Forcing public entities to pay minimum wages for prison work programs, the center also said, would ensure that those entities cannot improperly undercut the private firms they compete with. Allowing entities to pay subminimum wages for some of their workers, the group said, limits the ability of firms with higher payroll costs to provide the same service at the same price.
Lucy Zhou, counsel for the Public Justice Center, said in a statement Wednesday that inmates are not categorically exempt from FLSA protections.
"There is no exemption under the FLSA for people who are incarcerated, even though the statute exempts certain other kinds of workers," Zhou said. "These plaintiffs were working outside of the detention center, alongside nonincarcerated workers who were doing the same job and being paid minimum wage, for a county agency that was trying to turn a bigger profit in a competitive market."

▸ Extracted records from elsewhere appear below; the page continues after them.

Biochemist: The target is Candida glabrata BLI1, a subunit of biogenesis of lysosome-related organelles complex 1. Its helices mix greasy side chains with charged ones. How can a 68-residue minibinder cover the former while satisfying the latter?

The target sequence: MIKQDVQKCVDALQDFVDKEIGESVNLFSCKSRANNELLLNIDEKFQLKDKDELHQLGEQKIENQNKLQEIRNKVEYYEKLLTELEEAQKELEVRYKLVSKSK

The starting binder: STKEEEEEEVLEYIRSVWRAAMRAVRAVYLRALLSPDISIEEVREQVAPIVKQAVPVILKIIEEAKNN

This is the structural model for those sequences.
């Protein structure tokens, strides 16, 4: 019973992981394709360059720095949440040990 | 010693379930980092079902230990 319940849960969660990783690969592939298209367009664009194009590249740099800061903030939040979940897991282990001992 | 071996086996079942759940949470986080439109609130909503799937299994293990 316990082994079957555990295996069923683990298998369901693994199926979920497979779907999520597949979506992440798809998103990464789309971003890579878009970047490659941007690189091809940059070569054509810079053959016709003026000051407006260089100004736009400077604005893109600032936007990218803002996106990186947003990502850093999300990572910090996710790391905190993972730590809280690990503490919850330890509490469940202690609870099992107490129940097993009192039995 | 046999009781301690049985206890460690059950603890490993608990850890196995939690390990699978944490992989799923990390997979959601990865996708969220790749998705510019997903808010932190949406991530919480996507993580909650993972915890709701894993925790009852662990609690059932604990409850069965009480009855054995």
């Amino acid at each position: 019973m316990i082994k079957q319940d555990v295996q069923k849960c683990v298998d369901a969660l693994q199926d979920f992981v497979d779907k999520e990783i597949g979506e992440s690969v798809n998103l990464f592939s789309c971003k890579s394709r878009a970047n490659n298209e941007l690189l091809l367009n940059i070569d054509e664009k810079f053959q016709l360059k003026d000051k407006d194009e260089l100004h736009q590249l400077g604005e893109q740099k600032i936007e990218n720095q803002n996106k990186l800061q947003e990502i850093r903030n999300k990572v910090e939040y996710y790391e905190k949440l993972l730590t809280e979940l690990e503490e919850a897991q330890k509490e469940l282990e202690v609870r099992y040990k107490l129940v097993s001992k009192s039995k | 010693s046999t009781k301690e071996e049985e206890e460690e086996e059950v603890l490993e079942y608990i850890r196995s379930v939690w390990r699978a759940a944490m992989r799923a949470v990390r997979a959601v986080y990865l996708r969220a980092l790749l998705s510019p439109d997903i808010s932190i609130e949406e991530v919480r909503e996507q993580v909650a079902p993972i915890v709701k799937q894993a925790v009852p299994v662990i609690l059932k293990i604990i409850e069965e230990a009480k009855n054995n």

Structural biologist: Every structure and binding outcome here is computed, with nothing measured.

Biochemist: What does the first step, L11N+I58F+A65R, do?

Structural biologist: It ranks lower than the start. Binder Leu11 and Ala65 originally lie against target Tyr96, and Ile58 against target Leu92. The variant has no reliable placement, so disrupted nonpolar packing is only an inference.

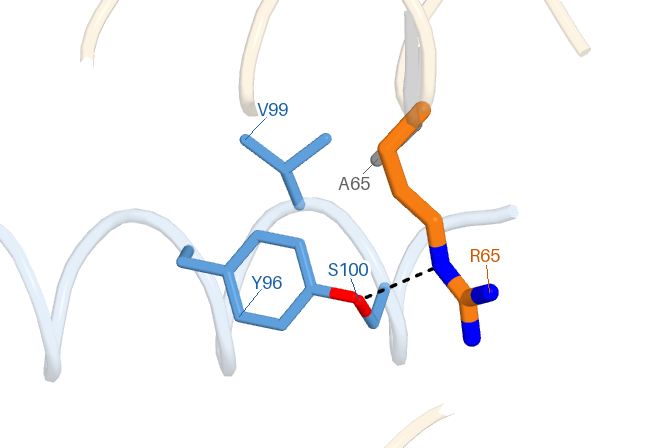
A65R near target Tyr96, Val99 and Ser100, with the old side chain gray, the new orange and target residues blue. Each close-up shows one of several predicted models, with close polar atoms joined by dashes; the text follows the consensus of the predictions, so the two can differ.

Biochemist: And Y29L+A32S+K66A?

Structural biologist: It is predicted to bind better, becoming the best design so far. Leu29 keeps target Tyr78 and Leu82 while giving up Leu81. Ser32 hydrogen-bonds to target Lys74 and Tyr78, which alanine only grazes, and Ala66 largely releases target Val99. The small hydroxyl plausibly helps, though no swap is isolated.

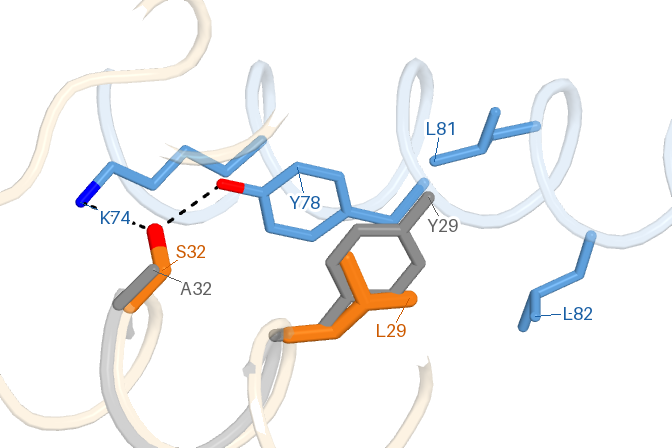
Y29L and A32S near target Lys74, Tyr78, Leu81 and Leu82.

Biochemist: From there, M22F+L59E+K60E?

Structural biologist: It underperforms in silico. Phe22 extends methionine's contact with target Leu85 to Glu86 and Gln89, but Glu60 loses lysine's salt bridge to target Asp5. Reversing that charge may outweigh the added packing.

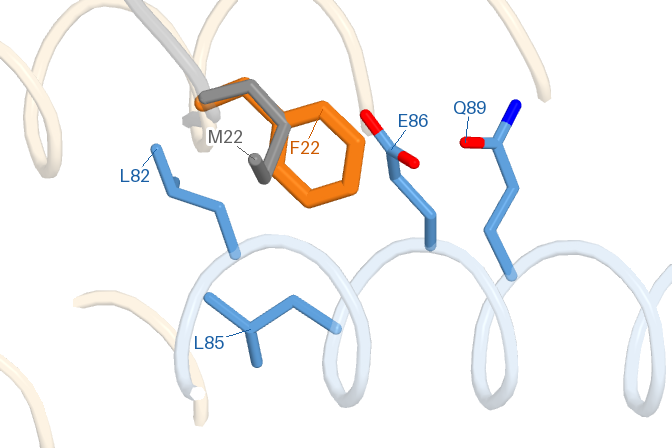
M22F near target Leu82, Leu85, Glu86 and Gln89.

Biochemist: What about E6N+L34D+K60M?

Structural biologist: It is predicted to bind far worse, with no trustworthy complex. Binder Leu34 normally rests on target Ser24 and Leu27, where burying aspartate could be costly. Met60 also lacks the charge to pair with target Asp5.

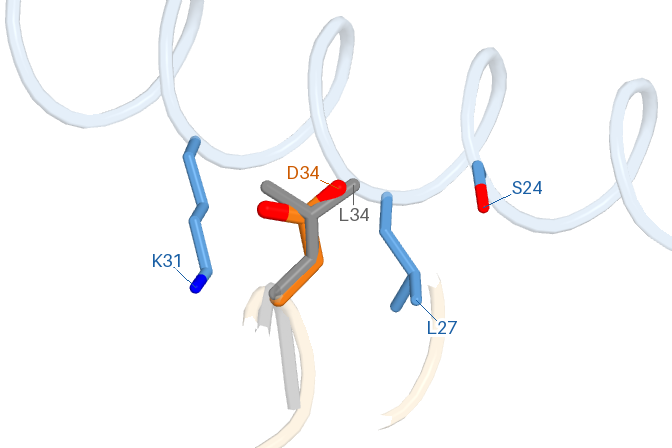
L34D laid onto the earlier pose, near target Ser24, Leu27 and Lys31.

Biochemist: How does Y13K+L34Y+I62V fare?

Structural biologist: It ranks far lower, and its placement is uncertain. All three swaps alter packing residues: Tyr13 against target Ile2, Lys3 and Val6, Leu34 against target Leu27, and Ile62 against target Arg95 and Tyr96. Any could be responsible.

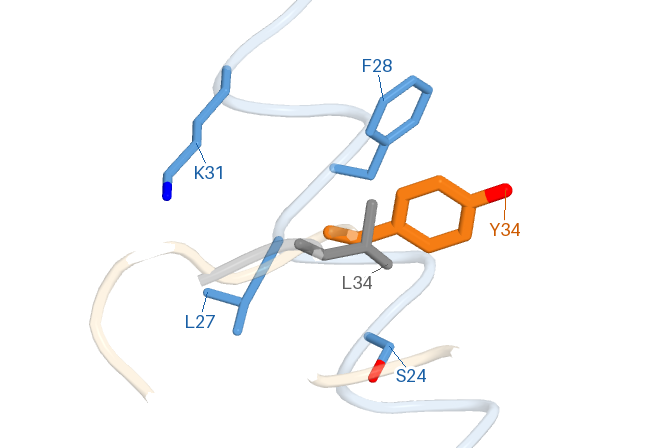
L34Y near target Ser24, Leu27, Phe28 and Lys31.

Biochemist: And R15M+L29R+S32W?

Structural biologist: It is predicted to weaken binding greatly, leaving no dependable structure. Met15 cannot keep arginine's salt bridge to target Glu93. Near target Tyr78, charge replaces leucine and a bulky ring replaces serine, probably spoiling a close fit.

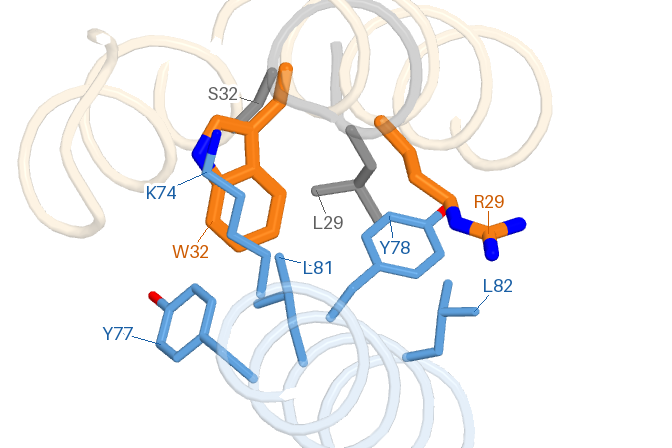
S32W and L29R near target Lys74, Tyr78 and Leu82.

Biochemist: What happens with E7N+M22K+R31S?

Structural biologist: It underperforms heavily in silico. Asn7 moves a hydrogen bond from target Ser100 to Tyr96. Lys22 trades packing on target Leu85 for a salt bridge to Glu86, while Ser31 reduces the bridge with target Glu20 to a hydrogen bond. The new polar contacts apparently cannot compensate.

Representatives of Baltimore County did not immediately respond to a request for comment.
The Public Justice Center, Legal Aid Justice Center, Mountain State Justice and National Employment Lawyers Association are represented by Monisha Cherayil and Lucy Zhou of the Public Justice Center.
The inmates are represented by Howard Hoffman and Jordan S. Liew of Hoffman Employment Law LLC.
Baltimore County is represented by Jeffrey Johnson and Kraig Long of Nelson Mullins Riley & Scarborough LLP.
The case is Scott et al. v. Baltimore County, case number 23-1731, in the U.S. Appeals Court for the Fourth Circuit.